*EXERCISE REQUIREMENTS*:
Exactly as they appear below, repeat the lines from the one with "H:F33N, H:A101K and" through the one with "The binder cannot", and no others.

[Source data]
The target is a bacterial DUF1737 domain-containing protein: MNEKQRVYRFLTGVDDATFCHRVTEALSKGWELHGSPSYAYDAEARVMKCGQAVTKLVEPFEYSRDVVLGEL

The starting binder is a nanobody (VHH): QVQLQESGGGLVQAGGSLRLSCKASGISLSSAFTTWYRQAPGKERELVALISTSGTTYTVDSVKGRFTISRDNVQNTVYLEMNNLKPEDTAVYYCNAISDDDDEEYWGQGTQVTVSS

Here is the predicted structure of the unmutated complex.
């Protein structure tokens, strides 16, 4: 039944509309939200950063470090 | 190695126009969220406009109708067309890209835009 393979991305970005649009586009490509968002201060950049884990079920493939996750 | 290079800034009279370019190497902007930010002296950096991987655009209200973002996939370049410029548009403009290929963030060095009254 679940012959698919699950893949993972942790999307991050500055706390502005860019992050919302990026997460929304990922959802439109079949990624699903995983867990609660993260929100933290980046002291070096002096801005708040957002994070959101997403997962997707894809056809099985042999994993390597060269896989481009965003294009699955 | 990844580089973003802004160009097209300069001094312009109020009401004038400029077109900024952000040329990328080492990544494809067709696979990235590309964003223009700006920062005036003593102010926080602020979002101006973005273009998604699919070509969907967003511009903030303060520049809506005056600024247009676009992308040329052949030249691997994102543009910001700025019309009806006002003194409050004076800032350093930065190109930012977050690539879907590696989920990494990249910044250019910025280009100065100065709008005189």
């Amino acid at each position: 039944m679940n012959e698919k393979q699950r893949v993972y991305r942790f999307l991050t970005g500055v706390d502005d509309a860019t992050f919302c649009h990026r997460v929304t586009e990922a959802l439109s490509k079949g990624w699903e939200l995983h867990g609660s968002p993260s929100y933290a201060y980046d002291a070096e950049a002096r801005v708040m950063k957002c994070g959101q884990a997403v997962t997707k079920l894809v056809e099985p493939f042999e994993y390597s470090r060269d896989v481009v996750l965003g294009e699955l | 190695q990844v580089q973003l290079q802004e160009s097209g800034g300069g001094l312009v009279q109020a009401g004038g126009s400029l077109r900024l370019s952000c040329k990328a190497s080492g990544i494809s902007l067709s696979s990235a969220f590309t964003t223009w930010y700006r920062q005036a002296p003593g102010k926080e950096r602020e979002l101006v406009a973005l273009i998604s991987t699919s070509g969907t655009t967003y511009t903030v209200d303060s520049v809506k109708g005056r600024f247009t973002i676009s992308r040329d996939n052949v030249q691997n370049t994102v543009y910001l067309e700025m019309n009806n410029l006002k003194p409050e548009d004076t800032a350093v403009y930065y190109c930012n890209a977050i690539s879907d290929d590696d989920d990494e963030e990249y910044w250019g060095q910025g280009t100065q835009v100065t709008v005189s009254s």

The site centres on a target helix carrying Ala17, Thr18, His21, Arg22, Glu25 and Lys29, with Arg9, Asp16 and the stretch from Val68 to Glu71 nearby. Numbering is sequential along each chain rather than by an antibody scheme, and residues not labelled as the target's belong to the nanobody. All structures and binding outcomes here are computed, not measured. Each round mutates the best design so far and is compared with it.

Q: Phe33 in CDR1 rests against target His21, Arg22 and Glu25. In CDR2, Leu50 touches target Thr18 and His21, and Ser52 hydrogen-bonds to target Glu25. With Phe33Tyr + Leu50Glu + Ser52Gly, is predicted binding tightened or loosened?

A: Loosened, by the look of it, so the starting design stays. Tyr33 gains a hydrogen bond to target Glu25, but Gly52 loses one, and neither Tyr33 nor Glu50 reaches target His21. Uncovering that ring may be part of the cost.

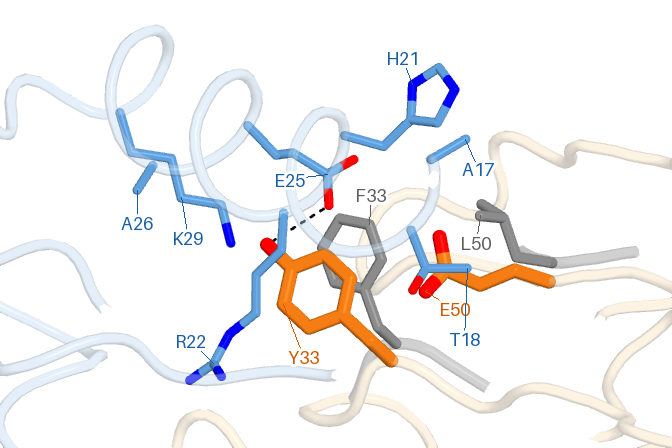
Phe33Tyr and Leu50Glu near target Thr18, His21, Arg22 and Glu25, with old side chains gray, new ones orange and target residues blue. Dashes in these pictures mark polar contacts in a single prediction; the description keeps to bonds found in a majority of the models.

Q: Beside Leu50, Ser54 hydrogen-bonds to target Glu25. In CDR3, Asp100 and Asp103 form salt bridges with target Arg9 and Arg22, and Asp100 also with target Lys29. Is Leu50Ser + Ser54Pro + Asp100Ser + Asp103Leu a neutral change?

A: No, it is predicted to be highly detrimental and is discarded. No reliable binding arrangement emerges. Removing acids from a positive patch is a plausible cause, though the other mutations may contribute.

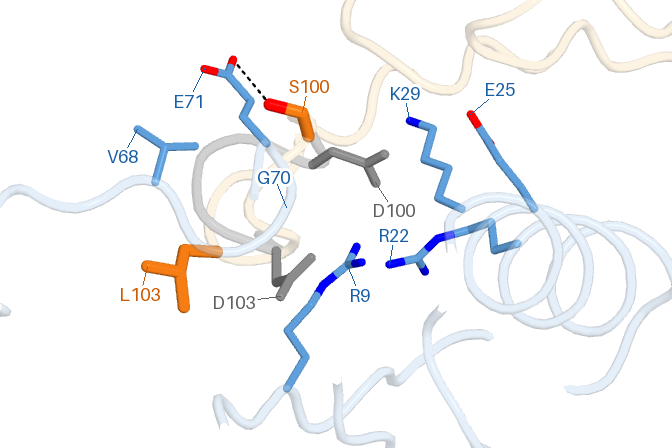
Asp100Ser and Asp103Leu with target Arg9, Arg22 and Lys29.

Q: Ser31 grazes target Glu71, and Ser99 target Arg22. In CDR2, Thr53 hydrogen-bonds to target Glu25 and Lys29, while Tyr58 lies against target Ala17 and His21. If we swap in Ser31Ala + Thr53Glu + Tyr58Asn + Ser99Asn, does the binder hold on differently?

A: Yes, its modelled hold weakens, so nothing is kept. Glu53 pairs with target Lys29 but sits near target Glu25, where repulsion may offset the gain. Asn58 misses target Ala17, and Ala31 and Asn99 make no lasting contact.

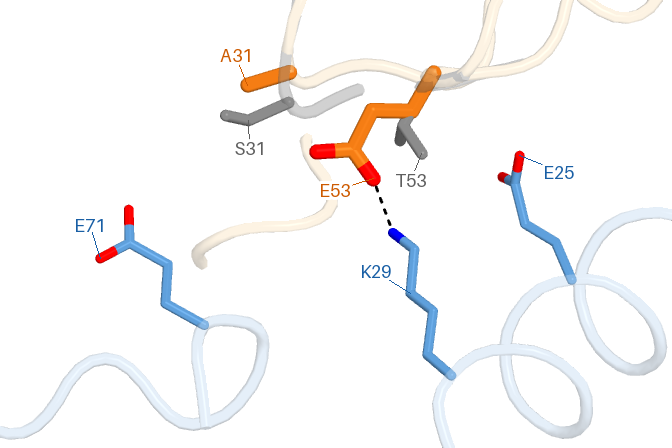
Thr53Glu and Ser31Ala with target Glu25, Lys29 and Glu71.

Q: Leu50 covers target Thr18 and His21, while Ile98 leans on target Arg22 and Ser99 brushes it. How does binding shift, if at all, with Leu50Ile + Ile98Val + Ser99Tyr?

* * *

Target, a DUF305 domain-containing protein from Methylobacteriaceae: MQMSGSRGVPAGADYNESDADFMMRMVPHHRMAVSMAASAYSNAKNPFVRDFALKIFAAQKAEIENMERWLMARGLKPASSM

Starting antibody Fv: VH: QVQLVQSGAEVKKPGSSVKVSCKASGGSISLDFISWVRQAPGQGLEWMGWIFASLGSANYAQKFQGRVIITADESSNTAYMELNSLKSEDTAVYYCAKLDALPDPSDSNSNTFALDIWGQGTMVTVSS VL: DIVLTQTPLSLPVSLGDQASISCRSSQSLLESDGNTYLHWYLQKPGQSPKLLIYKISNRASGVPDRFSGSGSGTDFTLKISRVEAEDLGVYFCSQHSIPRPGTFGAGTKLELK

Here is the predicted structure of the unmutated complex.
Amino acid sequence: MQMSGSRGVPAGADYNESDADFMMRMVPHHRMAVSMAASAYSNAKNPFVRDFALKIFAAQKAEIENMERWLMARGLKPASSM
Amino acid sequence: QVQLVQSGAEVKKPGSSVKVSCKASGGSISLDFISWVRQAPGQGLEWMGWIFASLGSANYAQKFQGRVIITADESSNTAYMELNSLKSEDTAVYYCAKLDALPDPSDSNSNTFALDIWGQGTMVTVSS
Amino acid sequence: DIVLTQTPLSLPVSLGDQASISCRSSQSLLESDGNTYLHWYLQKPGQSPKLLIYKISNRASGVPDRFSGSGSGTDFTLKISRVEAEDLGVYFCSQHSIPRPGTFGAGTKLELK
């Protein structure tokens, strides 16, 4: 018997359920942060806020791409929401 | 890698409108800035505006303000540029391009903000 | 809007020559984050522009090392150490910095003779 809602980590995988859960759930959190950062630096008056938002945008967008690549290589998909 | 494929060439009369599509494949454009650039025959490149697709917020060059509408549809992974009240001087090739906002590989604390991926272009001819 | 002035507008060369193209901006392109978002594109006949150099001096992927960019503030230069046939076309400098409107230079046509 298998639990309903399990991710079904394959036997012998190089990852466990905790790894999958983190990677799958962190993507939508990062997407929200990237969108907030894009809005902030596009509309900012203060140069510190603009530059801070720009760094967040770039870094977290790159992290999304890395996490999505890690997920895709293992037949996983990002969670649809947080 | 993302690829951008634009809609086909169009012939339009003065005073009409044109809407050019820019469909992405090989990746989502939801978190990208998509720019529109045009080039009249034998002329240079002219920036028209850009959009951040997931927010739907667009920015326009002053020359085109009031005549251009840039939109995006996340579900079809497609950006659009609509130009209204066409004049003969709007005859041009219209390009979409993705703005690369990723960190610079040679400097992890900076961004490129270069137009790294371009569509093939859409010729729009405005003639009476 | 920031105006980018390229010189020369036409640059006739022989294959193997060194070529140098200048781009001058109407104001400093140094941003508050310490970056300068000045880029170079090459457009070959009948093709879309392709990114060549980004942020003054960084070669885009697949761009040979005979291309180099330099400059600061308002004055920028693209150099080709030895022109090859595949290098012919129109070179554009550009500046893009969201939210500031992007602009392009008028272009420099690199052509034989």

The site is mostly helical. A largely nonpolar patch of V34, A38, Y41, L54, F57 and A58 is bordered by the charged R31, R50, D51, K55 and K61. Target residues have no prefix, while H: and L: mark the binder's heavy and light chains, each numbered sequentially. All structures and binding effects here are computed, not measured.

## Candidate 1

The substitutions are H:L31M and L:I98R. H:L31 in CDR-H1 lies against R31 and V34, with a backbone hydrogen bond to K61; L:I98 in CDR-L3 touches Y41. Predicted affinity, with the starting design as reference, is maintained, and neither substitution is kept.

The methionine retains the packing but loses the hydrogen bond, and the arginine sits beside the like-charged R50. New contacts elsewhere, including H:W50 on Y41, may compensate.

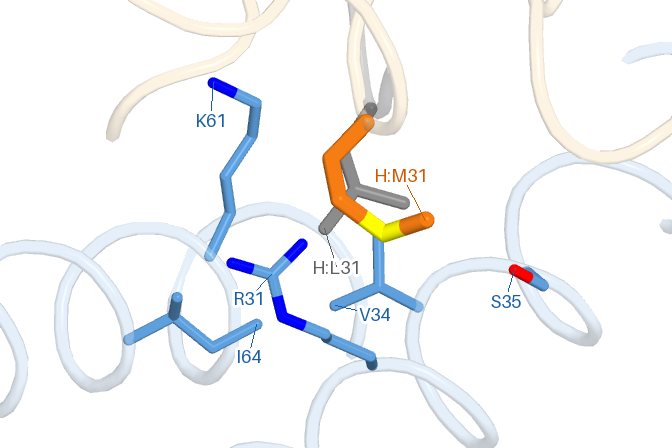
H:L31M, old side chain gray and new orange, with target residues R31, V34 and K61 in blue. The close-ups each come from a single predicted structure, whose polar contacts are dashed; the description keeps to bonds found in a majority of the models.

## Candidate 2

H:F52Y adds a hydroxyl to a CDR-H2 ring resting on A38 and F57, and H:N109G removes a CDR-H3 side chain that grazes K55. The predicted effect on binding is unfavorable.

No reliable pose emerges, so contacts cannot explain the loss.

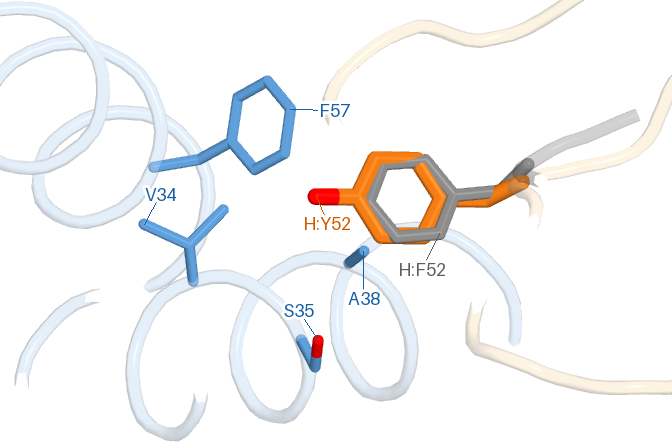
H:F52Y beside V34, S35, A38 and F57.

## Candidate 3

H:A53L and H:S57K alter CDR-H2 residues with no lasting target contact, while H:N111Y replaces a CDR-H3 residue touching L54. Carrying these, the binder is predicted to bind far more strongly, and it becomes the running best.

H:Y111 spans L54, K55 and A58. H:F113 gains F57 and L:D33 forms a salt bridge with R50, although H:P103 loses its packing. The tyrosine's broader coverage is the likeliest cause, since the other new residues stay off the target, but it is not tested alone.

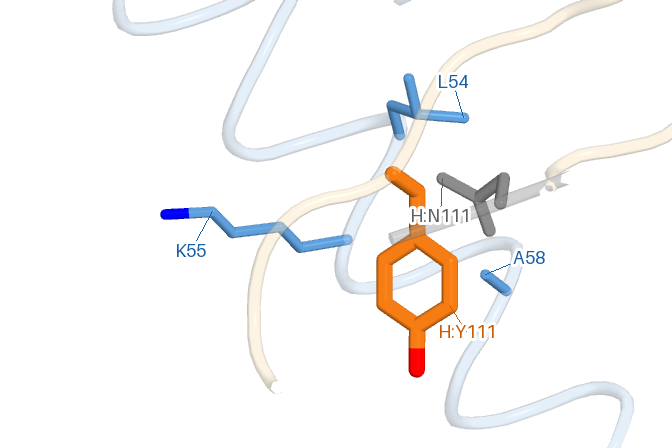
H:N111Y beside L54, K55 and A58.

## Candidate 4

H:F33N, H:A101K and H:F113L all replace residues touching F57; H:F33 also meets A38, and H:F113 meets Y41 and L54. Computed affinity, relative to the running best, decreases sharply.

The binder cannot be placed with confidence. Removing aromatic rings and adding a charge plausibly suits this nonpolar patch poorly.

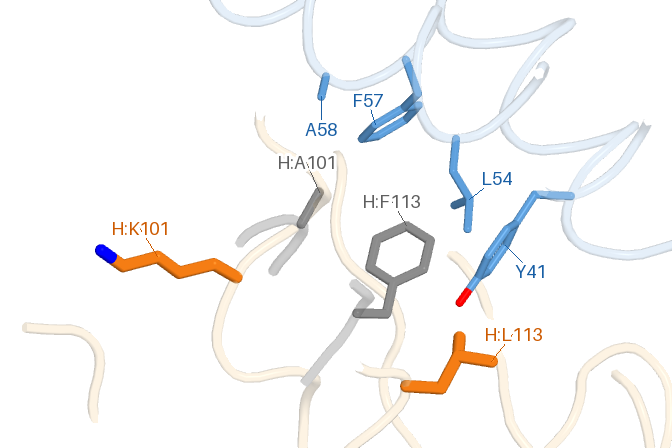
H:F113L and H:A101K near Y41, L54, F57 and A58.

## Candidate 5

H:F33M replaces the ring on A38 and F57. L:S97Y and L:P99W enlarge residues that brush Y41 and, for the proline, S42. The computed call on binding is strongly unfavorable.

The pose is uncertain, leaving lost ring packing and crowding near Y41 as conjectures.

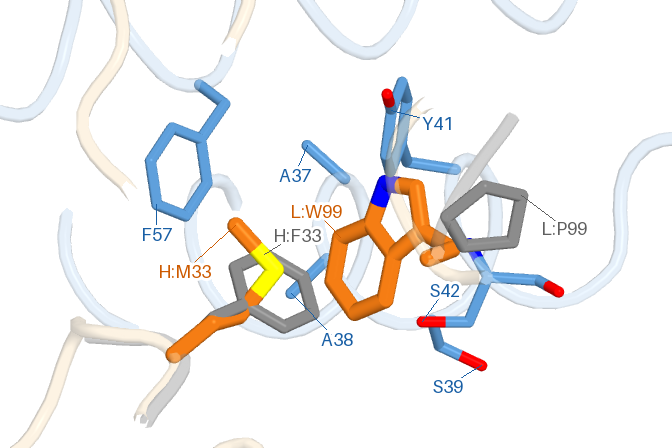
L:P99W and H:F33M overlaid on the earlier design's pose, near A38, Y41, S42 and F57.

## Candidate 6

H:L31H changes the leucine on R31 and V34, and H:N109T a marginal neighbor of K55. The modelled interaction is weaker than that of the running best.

---

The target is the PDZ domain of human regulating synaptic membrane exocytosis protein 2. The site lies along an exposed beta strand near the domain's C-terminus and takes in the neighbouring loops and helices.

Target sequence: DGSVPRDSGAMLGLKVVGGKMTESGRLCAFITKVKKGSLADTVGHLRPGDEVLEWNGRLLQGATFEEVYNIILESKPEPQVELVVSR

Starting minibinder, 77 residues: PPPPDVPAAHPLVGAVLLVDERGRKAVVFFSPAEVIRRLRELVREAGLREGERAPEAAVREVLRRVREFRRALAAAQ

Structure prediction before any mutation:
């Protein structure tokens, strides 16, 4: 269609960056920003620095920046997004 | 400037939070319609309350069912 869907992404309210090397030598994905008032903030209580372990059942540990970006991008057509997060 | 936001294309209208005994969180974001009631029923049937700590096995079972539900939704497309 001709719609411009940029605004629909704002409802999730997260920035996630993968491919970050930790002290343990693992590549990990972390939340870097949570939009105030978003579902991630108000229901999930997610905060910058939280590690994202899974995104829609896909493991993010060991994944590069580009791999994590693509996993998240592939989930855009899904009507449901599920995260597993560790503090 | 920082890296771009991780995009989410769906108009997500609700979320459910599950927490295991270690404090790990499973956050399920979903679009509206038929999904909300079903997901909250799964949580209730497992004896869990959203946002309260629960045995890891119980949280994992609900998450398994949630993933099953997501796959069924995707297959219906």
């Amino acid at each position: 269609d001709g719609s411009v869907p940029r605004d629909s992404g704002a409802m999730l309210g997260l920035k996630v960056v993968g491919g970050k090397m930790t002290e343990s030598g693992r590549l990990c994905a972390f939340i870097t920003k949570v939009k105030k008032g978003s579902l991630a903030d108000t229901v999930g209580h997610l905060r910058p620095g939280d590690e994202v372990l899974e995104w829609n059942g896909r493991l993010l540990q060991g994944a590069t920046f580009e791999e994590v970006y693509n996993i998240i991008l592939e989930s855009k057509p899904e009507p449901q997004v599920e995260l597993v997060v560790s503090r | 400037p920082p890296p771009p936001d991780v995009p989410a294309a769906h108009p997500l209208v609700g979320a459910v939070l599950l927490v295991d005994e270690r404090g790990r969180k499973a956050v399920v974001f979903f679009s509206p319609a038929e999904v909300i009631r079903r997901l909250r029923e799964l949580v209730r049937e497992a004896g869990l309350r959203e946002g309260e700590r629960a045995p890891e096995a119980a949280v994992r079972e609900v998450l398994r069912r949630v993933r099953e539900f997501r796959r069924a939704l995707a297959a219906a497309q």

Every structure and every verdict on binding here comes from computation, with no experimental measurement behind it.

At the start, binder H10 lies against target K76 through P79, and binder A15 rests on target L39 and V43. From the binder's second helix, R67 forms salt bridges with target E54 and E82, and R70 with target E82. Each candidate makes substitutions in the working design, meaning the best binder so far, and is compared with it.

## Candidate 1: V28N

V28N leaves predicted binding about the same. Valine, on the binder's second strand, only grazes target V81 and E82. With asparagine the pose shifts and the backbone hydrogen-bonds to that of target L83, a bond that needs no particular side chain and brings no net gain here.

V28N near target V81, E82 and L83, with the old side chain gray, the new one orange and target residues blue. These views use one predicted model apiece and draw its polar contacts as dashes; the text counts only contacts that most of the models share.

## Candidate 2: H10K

*OUTPUT OF THE TASK*:
H:F33N, H:A101K and H:F113L all replace residues touching F57; H:F33 also meets A38, and H:F113 meets Y41 and L54. Computed affinity, relative to the running best, decreases sharply.

The binder cannot be placed with confidence. Removing aromatic rings and adding a charge plausibly suits this nonpolar patch poorly.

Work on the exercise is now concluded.